The Mercedes-Benz W10 was a touring car produced by Mercedes-Benz from 1929 to 1934, replacing the W03/Typ 350 models. The structure originated by Ferdinand Porsche was modified by Hans Nibel.

== Type Mannheim 350 (1929–1930) ==
In contemporary records the car was also frequently identified according to the widely used period German generic naming conventions as the “Mercedes-Benz 14/70 PS”, reflecting its “fiscal” and “actual” horsepower respectively.

In essence the car followed the construction of the Mercedes-Benz W03. However, the wheelbase was reduced by 230 mm (9 inches), and the vehicle even in standard form was a little lighter. In addition to the “Tourer” (two-door four-seater cabriolet) body, the car was available as a four-door saloon and a “Pullman Limousine”

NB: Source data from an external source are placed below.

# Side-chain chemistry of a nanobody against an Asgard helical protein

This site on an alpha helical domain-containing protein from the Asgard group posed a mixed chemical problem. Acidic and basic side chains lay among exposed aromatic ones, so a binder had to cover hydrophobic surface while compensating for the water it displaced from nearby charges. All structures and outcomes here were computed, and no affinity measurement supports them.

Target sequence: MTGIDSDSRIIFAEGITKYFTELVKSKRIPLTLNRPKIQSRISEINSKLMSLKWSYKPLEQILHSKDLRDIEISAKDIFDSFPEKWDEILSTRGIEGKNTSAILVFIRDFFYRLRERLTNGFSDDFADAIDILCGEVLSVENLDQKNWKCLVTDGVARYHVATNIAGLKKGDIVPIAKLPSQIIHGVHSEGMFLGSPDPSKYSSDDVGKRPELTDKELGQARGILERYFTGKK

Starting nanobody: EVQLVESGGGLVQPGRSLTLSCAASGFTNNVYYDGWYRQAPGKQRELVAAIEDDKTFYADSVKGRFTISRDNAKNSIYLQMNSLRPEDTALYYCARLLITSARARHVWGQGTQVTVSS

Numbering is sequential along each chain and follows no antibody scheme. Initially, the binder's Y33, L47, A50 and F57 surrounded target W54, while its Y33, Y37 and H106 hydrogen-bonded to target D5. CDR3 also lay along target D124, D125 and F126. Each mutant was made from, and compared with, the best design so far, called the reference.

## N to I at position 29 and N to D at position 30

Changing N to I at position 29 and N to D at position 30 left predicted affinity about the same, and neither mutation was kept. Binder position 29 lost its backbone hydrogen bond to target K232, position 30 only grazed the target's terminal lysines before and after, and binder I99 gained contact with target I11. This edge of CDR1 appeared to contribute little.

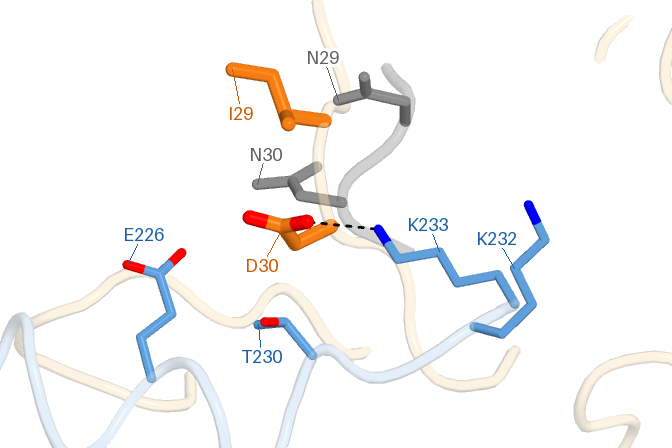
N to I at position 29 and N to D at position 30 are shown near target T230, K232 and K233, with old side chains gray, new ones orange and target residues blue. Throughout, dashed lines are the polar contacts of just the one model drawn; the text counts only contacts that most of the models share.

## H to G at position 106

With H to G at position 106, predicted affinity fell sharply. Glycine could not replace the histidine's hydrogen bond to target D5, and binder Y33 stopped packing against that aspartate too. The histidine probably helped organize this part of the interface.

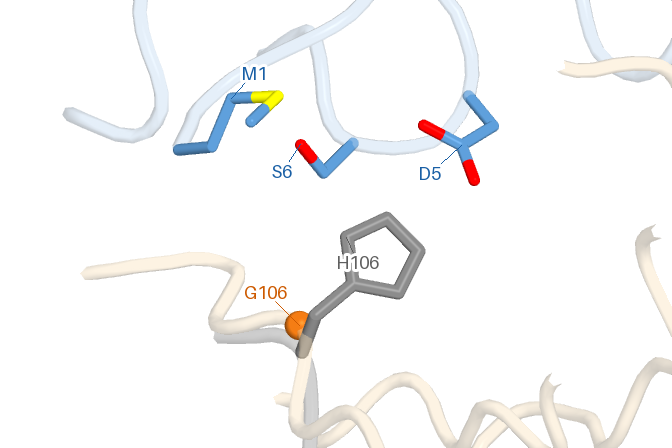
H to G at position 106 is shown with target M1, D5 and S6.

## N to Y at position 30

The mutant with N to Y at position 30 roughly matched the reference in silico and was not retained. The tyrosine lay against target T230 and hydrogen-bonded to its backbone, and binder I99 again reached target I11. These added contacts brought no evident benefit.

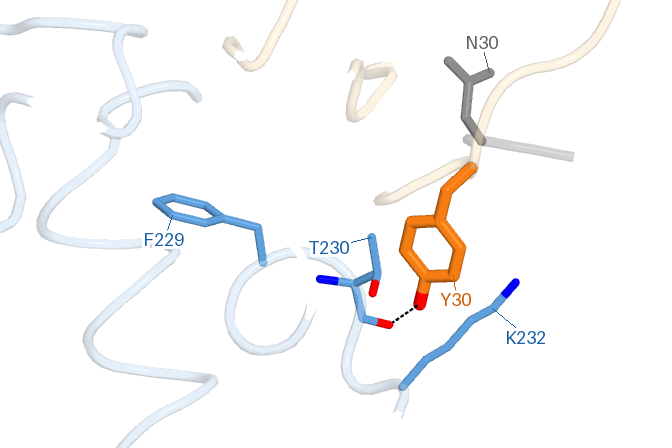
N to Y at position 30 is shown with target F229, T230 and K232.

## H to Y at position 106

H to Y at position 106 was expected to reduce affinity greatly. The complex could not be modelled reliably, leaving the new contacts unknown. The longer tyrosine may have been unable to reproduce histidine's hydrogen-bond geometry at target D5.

The straight-six 3444 cc engine was carried over from the W03, delivering 70 PS (51 kW) to the rear wheels through a three-speed gear box controlled via a centrally mounted lever.
Both axles were rigid, suspended on semi-elliptical leaf springs. Cable-operated brakes provided stopping power to all four wheels. The stated maximum speed was 95 km/h (59 mph).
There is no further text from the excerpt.